Мятеж на «Эльсиноре» — страница 33 из 67

Дни бегут, проходят и времена года… Мы покинули Балтимору в конце зимы, пришли к весне, затем миновало лето, наступает осень, и мы пробираемся к югу, навстречу зиме мыса Горн. И когда мы обогнем мыс и пойдем в северном направлении, у нас снова будут весна и лето, долгое лето, следующее за солнцем в его пути к северу, и мы придем в Сиэтл летом. И все эти времена года прошли или пройдут в течение пяти месяцев.

С белыми одеждами покончено, и под тридцать пятым градусом южной широты мы носим костюмы умеренного климата. Я замечаю, что Вада дал мне более теплое белье и более плотные пижамы, и что Поссум по ночам не довольствуется поверхностью постели и норовит забираться под одеяло.

Мы находимся сейчас у Ла-Платы, в районе, известном своими штормами, и мистер Пайк ожидает бурю. Капитан Уэст как будто ничего не ждет, но я замечаю, что он больше времени проводит на палубе, когда небо и барометр становятся угрожающими.

Вчера мы получили намек на погоду Ла-Платы. Намек пришел вчера в сумерки перед наступлением темноты. Ветра почти не было, и «Эльсинора», поддерживая ход с помощью перемежающихся дуновений с севера, отчаянно барахталась в большой зыби, являвшейся отголоском какого-нибудь только что окончившегося шторма к югу от нас.

Впереди нас разрастался с волшебной скоростью глубокий мрак. Я думаю, что он образовался из туч, но на тучи совсем не был похож. Это был только мрак и ничего больше, который громоздился все выше и выше, пока не повис над нами и не распространился вправо и влево так, что закрыл половину поверхности моря.

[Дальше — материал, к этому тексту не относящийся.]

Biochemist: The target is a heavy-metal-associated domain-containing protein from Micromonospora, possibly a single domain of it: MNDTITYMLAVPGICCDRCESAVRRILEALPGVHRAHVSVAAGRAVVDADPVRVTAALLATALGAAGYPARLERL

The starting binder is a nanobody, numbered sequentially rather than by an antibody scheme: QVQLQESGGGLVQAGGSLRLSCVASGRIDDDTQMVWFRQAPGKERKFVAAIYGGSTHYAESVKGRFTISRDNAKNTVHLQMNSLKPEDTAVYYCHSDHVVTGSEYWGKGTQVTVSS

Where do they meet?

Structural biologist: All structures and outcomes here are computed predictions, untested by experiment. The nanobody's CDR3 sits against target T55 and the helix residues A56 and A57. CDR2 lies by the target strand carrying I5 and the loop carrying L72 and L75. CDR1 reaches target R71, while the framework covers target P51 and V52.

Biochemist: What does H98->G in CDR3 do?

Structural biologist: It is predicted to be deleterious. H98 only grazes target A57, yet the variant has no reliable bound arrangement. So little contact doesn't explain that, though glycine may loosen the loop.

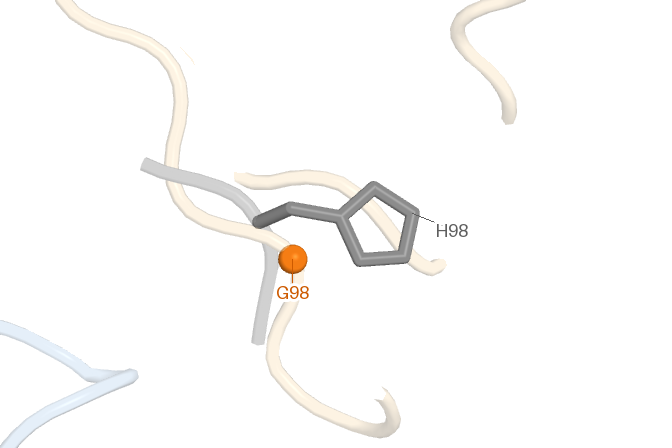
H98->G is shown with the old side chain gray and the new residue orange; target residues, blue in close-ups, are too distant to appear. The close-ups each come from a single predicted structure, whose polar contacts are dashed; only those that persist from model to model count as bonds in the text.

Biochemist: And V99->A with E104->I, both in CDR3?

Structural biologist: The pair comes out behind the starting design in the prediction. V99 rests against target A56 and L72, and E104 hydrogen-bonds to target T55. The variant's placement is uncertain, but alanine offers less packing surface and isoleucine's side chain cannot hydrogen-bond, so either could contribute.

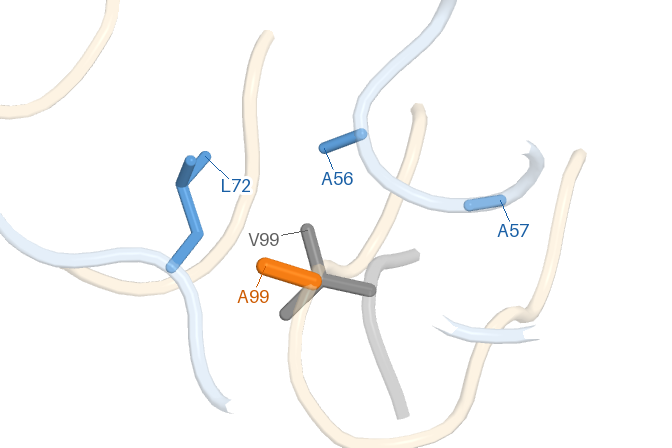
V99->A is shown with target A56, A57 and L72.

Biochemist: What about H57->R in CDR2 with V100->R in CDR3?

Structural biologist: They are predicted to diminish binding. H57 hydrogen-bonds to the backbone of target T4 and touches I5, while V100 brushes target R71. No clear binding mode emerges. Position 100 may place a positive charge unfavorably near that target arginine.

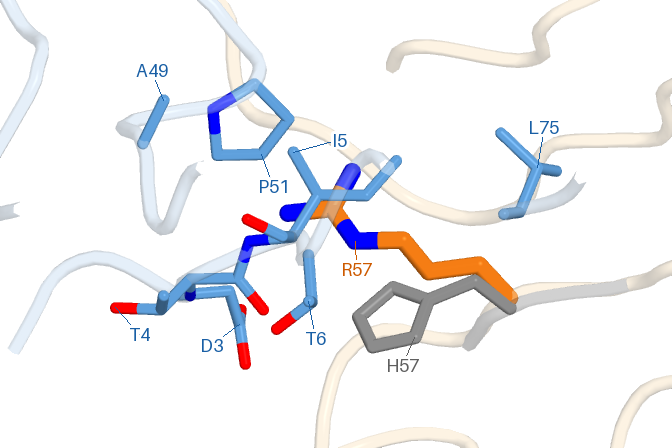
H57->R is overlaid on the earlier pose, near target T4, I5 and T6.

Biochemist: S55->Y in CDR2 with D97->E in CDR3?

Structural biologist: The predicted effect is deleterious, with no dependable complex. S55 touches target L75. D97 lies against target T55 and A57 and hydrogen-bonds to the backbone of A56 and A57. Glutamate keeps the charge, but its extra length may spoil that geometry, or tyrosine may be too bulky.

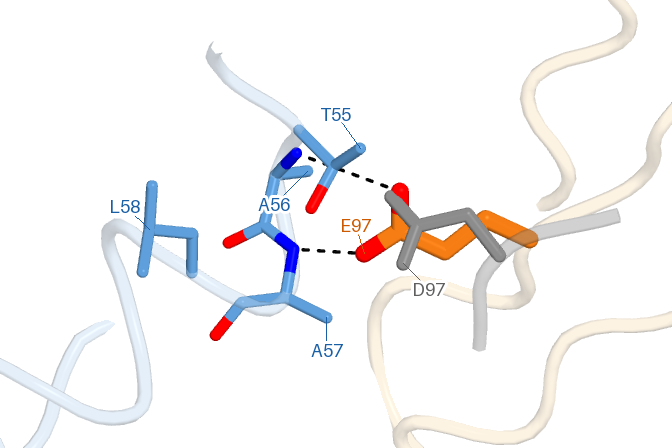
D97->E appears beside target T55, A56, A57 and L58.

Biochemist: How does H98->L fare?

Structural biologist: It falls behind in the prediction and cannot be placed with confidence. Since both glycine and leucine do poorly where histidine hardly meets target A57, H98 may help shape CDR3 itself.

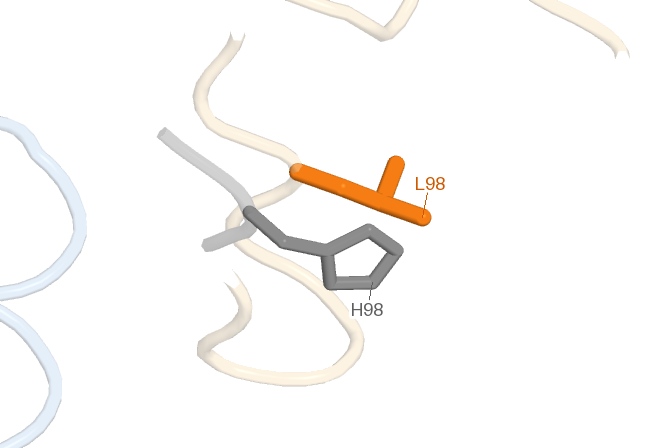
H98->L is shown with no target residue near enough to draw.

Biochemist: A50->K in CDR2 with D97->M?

Но легкие дуновения ветра с севера продолжали надувать наши паруса, и «Эльсинора» все еще барахталась в крупной зыби; паруса опускались и хлопали с глухим громыханием, а мы медленно подвигались навстречу этому ужасающему мраку. На востоке, посреди того, что бесспорно было грозовой тучей, беспрестанно сверкали молнии, время от времени своими вспышками разрывая мрак впереди.

Наконец последние дуновения прекратились, и в промежутках между раскатами приближавшегося грома голоса людей, работающих на реях, казались звучащими над самым ухом, а не долетавшими с высоты нескольких сот футов. По тому рвению, с которым они работали, можно было судить, что приближавшаяся угроза производила на них должное впечатление. Обе вахты работали под руководством обоих помощников, а капитан Уэст прохаживался, как обычно, по палубе, словно посторонний зритель, не отдавая никаких приказаний, кроме тихих советов поднимавшемуся время от времени на корму мистеру Пайку.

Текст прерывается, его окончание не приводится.